The father of a teenager who was murdered in 1977 has told a court his wife was never the same again after their daughter's death.

Morain Scott, 84, said the death of his daughter Helen Scott marked the start of his wife Margaret's ill health, while he has lived with the loss for over 30 years and has "just kept going".

Mr Scott was giving evidence on the second day of the trial of Angus Sinclair, 69, at the High Court in Livingston.

Sinclair has pleaded not guilty to assaulting, raping and murdering Ms Scott and her school friend Christine Eadie, both 17, between October 15 and 16, 1977, between the World's End pub in Edinburgh and locations in East Lothian.

Mr Scott was asked to describe what happened on the evening of October 15 when his daughter failed to return home from a night out, and the events of the following day when her body was discovered and identified.
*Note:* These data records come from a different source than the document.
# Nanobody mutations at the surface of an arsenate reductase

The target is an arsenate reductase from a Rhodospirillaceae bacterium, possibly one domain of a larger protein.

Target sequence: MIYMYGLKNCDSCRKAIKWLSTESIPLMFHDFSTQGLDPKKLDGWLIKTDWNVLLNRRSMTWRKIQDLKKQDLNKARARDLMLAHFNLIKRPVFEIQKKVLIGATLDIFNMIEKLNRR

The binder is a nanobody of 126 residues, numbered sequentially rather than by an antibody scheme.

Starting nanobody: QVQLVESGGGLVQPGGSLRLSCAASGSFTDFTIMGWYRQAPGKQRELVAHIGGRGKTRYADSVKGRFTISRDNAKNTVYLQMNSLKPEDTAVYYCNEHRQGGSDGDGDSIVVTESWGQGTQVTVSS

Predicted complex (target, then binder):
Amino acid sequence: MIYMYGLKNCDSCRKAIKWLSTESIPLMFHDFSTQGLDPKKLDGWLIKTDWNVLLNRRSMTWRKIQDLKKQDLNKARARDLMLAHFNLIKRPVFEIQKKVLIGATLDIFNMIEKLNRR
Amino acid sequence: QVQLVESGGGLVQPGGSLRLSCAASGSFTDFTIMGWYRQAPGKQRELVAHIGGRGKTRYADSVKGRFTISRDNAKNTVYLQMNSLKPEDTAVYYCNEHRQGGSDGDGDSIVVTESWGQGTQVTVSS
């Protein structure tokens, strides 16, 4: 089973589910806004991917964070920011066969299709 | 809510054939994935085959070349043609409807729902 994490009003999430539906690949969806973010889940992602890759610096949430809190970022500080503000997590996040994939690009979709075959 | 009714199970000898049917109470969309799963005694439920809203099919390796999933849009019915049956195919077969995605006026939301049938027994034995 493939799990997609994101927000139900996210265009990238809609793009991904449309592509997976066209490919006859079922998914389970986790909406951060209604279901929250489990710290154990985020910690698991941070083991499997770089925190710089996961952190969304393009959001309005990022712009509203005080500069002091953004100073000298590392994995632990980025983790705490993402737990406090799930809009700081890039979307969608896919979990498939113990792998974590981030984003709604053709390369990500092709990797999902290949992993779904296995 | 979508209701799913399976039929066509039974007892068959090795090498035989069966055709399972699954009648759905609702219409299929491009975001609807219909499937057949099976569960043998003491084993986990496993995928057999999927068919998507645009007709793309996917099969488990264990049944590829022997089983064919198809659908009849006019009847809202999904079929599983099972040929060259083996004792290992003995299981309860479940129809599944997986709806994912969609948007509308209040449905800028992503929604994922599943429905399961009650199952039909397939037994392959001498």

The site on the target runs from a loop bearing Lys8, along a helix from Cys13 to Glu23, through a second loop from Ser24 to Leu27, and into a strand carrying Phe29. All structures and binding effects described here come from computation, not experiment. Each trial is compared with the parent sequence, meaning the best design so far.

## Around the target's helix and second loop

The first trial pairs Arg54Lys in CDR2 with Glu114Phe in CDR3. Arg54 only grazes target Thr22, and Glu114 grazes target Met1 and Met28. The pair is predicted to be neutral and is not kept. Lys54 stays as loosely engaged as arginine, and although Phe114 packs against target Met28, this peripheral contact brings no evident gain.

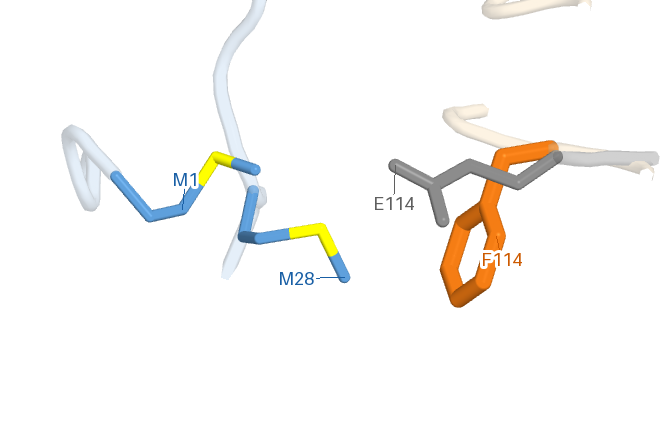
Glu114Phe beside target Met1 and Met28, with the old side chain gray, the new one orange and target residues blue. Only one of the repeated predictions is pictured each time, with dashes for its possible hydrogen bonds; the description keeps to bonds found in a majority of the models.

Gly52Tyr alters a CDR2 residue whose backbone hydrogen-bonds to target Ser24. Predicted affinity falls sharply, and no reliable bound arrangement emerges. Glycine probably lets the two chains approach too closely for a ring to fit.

He said his daughter had told her mother, who died in 1989, that she planned to go out with friends straight after finishing work at a tartan shop on Princes Street in Edinburgh.
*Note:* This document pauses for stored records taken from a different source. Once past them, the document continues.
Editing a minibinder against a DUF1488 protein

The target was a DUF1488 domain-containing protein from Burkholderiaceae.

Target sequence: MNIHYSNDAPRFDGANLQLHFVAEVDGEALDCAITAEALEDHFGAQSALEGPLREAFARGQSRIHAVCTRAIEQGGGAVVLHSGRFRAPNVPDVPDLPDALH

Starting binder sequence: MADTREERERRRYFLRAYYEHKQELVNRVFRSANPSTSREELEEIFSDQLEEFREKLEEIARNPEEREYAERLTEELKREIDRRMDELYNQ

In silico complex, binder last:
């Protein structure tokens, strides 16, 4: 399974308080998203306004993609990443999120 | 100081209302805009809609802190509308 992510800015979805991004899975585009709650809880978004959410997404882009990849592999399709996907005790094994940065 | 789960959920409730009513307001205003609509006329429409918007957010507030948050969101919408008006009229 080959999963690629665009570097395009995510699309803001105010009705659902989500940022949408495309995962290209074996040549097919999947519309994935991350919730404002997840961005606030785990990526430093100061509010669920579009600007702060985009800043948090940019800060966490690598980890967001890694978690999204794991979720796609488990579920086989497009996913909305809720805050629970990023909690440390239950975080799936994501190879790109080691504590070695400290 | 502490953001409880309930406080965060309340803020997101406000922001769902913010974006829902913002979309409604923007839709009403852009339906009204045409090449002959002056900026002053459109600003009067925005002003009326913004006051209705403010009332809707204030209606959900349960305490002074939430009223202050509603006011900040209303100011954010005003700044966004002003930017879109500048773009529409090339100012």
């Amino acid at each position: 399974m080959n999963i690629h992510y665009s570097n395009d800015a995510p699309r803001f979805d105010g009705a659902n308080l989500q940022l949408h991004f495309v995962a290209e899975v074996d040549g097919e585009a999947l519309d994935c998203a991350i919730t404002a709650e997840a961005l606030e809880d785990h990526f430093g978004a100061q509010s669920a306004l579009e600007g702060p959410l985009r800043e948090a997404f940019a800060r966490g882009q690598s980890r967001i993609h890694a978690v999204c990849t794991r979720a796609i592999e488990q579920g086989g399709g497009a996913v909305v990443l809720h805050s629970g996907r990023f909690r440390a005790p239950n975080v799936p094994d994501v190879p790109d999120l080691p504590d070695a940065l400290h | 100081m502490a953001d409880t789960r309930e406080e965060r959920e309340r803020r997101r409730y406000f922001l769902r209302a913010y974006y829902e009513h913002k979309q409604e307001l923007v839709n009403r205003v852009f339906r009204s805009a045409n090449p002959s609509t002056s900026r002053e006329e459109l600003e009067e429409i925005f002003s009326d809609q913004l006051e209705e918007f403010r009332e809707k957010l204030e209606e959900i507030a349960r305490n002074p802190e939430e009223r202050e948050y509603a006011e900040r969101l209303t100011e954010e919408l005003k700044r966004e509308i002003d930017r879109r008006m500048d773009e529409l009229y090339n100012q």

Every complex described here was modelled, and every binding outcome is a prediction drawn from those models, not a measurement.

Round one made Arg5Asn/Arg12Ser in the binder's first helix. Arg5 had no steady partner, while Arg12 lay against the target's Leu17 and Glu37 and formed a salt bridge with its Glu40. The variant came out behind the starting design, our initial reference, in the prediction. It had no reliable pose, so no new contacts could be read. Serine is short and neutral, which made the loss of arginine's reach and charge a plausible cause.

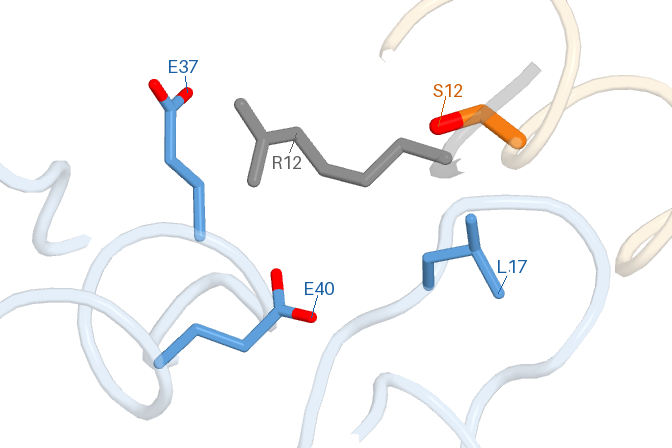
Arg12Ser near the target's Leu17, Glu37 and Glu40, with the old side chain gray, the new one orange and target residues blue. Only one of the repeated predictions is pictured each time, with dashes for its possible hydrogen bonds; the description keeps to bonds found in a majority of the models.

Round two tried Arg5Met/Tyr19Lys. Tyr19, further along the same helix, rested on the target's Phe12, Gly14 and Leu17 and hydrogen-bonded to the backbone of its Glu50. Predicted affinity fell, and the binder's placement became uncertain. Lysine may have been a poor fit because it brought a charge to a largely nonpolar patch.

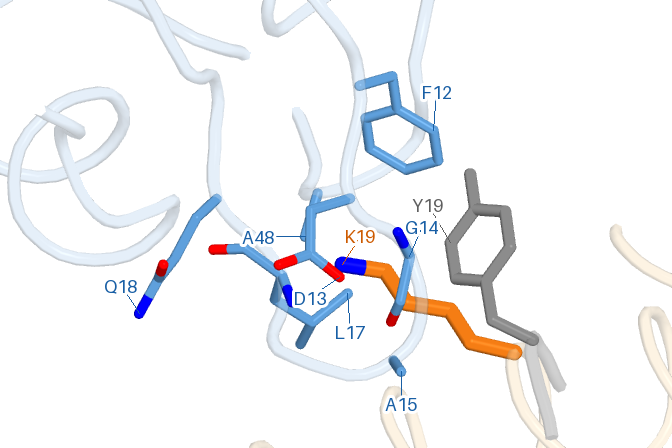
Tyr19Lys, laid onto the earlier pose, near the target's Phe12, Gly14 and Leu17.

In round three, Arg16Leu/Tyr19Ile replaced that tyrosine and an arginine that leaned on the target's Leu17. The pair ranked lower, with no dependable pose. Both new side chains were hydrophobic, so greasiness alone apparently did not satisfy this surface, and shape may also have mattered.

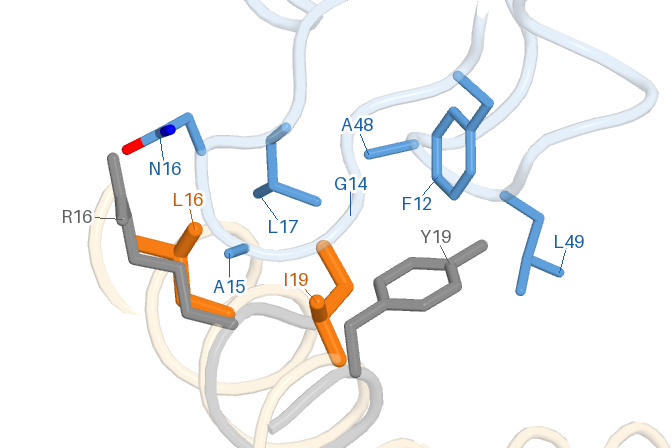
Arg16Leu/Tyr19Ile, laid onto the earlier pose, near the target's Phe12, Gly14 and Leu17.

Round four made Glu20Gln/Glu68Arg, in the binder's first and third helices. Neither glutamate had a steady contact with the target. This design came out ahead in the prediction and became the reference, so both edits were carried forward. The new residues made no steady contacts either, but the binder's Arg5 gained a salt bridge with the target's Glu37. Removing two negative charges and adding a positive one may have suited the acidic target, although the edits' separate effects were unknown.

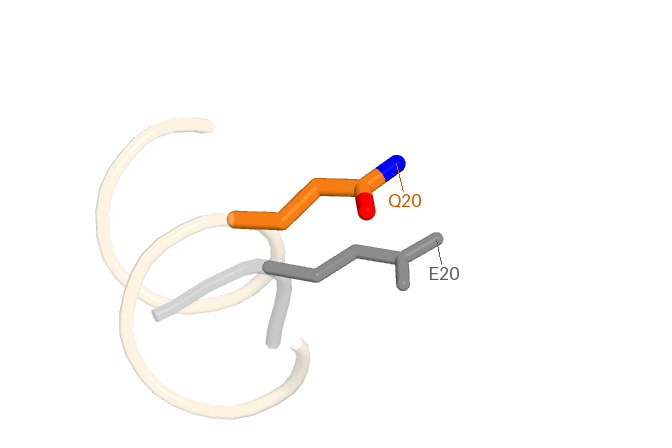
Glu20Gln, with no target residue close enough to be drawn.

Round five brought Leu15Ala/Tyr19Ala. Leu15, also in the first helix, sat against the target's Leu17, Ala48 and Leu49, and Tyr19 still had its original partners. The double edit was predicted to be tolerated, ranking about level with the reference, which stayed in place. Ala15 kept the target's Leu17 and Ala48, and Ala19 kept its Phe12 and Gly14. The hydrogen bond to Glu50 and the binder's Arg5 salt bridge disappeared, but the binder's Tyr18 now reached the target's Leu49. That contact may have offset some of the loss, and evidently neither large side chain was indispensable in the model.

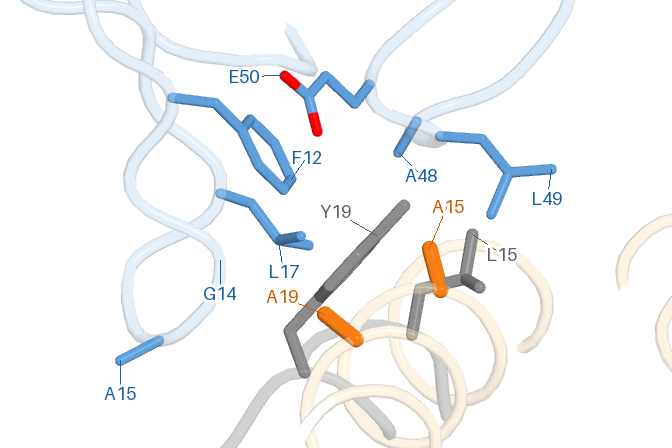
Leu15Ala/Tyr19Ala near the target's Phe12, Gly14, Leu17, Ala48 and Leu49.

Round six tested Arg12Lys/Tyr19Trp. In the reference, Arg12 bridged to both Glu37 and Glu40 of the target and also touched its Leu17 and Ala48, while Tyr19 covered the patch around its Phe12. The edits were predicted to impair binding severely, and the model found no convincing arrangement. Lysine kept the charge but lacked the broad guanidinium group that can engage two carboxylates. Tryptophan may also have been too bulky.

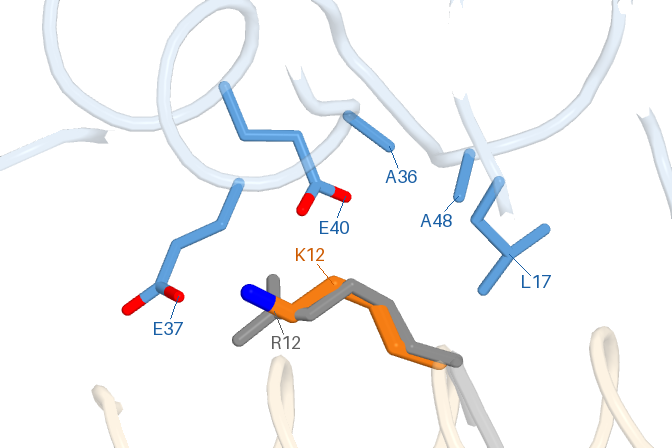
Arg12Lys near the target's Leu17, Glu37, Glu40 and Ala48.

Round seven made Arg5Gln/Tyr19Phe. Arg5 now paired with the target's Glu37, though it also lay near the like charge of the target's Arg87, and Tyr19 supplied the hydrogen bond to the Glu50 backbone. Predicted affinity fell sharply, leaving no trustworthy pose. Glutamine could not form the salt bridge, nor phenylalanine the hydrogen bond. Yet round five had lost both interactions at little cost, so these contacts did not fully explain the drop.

"In the morning she was going to her work and she said to her mother, 'I am going straight out with Jackie and I am meeting Christine later', she said, rather than coming home first," Mr Scott said.

Asked by Lord Advocate Frank Mulholland, prosecuting, about what happened later that evening, Mr Scott said: "I thought she would be back at her normal time - 11.30ish - as she always had been."

He said that by 11.30pm his daughter had not come back to the family's home in Swan Spring Avenue, in Comiston, Edinburgh.

"I went up to bed and my wife stayed up all night," he said.

Mr Scott said his wife heard the phone ring between 11.30pm and 12am, but when she went to answer it, it had stopped.

Mr Mulholland asked if he and his wife were worried when their daughter had still had not returned the following morning.

"Very much so," he replied.

After attempting to contact his daughter's friends Jackie Inglis and Ms Eadie, the court heard Mr and Mrs Scott reported their daughter missing to the police.

Later on October 16 the couple heard radio reports of two bodies being found, one near Aberlady and another near Huntington, both in East Lothian.

"We just sat down and thought it surely can't be Helen and Christine," Mr Scott said.

He told the court police officers later visited with items of Ms Scott's clothing, including a new coat she had bought a few days previously. Mr Scott later identified her body.

Asked by Mr Mulholland about how his daughter's death had affected the family, Mr Scott said: "My wife, she was never the same... as far as I was concerned it was the start of her health going down.

"From my own point of view I have had to live with it for over 30 years and I have kept it to myself because I didn't want to bother anyone else.

"I have just kept going. Simple as that."

Mr Scott described his daughter to the court as "a shy girl" who had ambitions of becoming a children's nurse, and was attending evening classes.

During cross-examination, Ian Duguid QC, defending, asked Mr Scott about his daughter's social life.

He said there seemed to be some evidence that Ms Scott had had about 10 alcoholic drinks, including wine, vodka and whisky, during the evening of October 15.

"If she had about 10 different alcoholic drinks on the night, as far as you are concerned that would be out of her character?" Mr Duguid asked.

"Yes," replied Mr Scott.

"The type of character she was in the company of her pals, were you able to see that, or did you not witness that personally?" Mr Duguid asked.

Mr Scott said: "I only saw her with pals if they visited the house."

Sinclair has submitted three special defences of incrimination - blaming his brother-in-law Gordon Hamilton, now dead; alibi - saying he was fishing on the banks of the Firth of Forth near Cockenzie power station at the time; and consent to sexual intercourse.

The trial, before judge Lord Matthews, continues.